Exercise aim: Reproduce, without any change, the span of lines from the opening of the records below to the line containing "Computed backbone of", inclusive.

Data shown:

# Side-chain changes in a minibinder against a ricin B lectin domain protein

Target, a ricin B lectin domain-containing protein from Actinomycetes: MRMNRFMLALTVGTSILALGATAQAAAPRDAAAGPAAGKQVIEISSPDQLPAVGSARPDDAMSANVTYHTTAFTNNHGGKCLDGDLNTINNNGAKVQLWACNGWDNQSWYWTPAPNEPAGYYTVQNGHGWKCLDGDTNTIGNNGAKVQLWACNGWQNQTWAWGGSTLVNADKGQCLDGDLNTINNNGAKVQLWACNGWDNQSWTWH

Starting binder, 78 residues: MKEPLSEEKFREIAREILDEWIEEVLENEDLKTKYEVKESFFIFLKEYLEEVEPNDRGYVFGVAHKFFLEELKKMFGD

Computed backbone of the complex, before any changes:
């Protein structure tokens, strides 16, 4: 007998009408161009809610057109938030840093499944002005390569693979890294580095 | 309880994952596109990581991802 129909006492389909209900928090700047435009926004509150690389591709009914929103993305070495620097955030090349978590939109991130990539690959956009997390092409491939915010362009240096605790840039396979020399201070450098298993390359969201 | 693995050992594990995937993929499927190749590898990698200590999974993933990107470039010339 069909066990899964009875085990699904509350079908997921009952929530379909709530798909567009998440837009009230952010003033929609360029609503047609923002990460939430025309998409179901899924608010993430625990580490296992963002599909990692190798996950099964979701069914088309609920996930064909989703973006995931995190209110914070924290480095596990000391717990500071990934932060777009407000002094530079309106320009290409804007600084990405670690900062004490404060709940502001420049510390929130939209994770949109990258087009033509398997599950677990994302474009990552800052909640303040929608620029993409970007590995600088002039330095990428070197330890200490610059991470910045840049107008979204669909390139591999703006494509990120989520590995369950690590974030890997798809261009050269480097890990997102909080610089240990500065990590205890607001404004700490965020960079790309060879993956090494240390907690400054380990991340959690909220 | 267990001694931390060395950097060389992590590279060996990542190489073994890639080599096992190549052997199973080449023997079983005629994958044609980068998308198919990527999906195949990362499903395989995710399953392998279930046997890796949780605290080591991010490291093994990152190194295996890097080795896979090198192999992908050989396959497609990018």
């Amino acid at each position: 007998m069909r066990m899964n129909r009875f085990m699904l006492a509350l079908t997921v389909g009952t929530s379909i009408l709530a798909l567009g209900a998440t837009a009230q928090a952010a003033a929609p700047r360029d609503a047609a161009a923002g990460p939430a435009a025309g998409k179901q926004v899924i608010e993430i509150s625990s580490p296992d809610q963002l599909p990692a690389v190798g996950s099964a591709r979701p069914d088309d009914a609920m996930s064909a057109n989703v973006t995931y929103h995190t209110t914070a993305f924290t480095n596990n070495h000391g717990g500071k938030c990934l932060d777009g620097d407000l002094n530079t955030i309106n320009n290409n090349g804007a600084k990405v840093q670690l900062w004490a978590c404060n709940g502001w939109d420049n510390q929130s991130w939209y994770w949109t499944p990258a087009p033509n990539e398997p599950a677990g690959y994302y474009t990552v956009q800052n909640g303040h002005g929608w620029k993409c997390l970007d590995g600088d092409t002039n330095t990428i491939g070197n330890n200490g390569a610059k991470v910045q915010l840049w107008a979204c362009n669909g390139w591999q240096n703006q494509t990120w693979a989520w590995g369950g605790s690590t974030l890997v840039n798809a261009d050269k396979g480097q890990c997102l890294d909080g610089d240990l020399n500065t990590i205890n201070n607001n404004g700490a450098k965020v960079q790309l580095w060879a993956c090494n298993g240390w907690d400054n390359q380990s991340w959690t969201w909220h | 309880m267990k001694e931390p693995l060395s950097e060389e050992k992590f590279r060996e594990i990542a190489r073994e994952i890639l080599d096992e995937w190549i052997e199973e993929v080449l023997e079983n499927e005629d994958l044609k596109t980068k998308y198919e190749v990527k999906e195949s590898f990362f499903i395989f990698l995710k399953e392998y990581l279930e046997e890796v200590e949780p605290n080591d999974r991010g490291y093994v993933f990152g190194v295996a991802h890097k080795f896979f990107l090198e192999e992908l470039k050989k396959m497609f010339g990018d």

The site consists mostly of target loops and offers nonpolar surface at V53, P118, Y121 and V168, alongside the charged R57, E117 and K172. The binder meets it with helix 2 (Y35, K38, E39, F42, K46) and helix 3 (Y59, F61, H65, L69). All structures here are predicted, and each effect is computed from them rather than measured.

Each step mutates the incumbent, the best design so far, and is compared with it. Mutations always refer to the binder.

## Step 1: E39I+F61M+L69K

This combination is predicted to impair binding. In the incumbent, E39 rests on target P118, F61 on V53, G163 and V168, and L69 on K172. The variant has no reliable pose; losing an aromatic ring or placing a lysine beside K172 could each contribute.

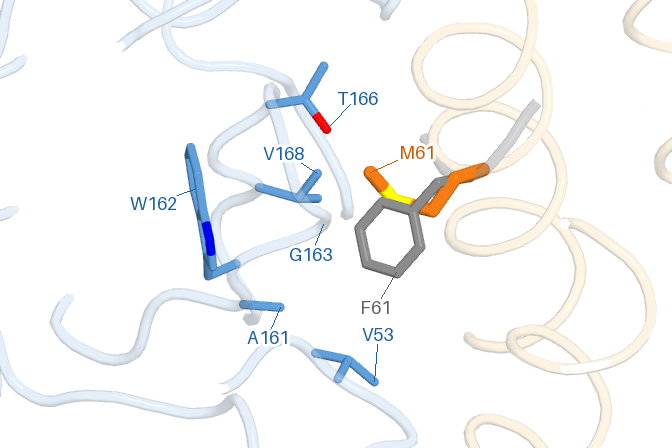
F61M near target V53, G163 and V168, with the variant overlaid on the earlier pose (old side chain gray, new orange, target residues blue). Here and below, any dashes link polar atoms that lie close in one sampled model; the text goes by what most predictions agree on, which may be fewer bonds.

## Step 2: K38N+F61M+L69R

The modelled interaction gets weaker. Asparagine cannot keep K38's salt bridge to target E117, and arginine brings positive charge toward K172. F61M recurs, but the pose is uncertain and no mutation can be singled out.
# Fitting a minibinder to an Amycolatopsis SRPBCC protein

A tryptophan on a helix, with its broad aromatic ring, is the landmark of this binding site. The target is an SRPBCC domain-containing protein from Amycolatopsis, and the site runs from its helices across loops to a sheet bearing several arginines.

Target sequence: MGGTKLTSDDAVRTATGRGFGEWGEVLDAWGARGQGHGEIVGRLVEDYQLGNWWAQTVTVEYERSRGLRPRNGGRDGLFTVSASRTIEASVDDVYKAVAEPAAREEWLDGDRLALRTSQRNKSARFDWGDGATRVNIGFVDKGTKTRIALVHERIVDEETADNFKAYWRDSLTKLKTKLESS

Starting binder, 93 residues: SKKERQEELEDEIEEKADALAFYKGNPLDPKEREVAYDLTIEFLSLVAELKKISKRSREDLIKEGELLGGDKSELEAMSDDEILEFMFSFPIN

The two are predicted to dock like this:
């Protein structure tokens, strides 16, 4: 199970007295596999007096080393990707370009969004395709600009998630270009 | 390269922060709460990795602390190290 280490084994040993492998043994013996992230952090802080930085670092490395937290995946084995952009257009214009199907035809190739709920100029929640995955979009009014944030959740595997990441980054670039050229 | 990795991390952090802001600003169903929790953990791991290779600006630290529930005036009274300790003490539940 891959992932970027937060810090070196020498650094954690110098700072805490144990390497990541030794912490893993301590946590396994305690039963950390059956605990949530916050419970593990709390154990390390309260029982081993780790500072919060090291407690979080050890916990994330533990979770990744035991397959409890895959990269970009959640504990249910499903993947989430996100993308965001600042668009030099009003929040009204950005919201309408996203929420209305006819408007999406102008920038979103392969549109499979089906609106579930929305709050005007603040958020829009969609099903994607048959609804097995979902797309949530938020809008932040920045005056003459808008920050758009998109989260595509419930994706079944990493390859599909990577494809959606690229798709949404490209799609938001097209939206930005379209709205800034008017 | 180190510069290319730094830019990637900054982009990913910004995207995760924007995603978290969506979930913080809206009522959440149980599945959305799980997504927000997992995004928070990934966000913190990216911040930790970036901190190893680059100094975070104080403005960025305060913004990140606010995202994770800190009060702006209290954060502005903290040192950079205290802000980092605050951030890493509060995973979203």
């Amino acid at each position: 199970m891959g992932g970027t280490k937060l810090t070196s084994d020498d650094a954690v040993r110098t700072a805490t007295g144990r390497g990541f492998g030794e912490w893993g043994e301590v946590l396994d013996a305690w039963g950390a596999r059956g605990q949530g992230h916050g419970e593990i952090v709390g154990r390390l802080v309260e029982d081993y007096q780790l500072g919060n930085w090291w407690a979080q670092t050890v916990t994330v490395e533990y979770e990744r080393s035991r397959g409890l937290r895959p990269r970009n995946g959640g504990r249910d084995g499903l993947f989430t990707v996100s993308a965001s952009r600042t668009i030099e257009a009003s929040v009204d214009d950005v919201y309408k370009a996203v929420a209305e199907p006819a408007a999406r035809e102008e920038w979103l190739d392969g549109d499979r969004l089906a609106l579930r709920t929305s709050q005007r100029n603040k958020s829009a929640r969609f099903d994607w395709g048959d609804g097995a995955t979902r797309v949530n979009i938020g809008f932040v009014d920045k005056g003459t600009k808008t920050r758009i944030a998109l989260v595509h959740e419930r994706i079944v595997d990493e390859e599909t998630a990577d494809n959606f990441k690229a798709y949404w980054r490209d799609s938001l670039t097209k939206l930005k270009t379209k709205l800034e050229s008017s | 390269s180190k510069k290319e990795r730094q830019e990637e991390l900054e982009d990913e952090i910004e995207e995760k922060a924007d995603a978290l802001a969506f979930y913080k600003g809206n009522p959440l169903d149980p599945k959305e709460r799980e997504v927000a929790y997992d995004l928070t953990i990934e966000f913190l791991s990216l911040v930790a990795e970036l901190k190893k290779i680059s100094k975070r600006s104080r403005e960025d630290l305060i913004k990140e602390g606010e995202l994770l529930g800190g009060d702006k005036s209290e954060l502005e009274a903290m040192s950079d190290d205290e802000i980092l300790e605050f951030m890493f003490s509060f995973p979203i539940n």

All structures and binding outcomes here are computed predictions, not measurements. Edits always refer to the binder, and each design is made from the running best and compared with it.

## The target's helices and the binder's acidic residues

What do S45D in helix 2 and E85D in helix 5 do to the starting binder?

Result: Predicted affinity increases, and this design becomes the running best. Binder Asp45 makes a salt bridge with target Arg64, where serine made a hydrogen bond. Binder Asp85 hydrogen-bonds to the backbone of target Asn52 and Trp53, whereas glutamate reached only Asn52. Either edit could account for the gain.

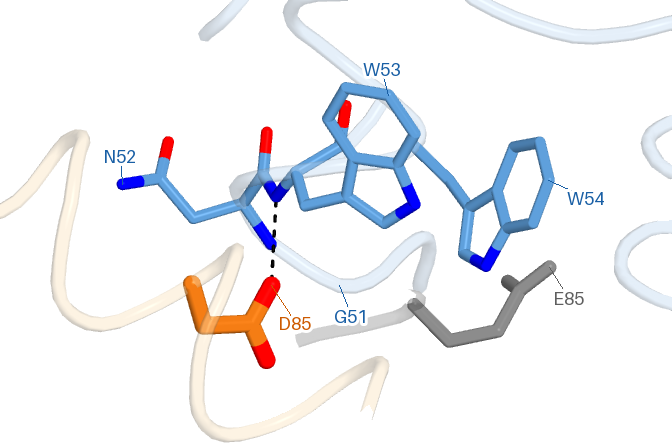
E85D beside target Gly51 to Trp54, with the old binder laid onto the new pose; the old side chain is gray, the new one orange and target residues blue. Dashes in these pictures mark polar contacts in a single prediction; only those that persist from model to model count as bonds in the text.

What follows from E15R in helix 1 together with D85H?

Reply:
# Side-chain changes in a minibinder against a ricin B lectin domain protein

Target, a ricin B lectin domain-containing protein from Actinomycetes: MRMNRFMLALTVGTSILALGATAQAAAPRDAAAGPAAGKQVIEISSPDQLPAVGSARPDDAMSANVTYHTTAFTNNHGGKCLDGDLNTINNNGAKVQLWACNGWDNQSWYWTPAPNEPAGYYTVQNGHGWKCLDGDTNTIGNNGAKVQLWACNGWQNQTWAWGGSTLVNADKGQCLDGDLNTINNNGAKVQLWACNGWDNQSWTWH

Starting binder, 78 residues: MKEPLSEEKFREIAREILDEWIEEVLENEDLKTKYEVKESFFIFLKEYLEEVEPNDRGYVFGVAHKFFLEELKKMFGD

Computed backbone of the complex, before any changes:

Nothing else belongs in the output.